Copy every line from the records below that holds the word "model".
Segment Start: Supplied information
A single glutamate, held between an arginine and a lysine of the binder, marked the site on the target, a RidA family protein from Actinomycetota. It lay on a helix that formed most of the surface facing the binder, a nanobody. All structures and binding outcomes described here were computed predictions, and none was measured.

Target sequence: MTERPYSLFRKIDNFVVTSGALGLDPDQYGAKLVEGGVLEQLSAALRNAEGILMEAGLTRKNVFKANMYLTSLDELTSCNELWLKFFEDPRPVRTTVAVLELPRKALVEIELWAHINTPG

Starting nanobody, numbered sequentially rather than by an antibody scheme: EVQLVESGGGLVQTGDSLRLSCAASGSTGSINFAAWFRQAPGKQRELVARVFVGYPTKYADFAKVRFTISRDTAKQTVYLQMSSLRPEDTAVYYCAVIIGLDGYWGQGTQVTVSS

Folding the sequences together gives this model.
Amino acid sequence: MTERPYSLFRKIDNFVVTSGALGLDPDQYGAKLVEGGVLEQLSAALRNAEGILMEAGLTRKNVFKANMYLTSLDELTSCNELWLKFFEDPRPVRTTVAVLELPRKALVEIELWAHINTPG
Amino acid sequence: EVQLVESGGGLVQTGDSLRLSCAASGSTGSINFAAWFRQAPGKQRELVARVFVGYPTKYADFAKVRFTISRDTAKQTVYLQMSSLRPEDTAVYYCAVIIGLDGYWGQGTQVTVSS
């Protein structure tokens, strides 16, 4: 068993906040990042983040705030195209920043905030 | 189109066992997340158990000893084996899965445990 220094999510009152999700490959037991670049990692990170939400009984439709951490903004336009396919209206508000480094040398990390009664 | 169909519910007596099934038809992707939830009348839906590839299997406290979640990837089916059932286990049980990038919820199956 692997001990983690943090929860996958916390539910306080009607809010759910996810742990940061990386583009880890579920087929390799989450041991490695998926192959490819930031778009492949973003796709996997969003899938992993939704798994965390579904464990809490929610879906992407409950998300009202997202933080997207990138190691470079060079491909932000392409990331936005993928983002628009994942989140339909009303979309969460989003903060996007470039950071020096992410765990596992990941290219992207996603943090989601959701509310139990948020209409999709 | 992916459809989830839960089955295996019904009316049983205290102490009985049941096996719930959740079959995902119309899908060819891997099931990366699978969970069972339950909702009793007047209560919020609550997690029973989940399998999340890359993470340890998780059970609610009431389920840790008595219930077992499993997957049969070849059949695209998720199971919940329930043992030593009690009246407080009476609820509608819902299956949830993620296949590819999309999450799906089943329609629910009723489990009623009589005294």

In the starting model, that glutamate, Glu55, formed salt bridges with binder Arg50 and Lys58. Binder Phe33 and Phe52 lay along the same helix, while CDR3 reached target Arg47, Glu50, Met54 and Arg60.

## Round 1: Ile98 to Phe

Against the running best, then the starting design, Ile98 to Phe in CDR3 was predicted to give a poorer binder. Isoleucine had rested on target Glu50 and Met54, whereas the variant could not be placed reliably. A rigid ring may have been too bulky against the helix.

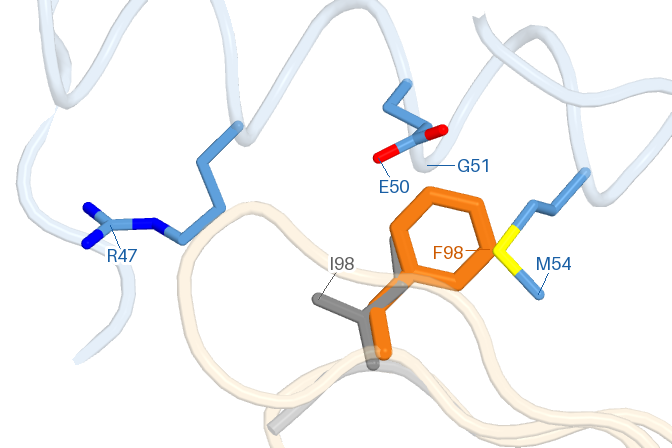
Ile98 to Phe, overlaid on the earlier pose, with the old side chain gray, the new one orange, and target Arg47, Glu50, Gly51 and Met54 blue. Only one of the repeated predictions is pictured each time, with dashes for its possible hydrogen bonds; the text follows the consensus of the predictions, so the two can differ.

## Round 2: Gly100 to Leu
Segment End: Supplied information
▶ [Response area]:
Folding the sequences together gives this model.
In the starting model, that glutamate, Glu55, formed salt bridges with binder Arg50 and Lys58. Binder Phe33 and Phe52 lay along the same helix, while CDR3 reached target Arg47, Glu50, Met54 and Arg60.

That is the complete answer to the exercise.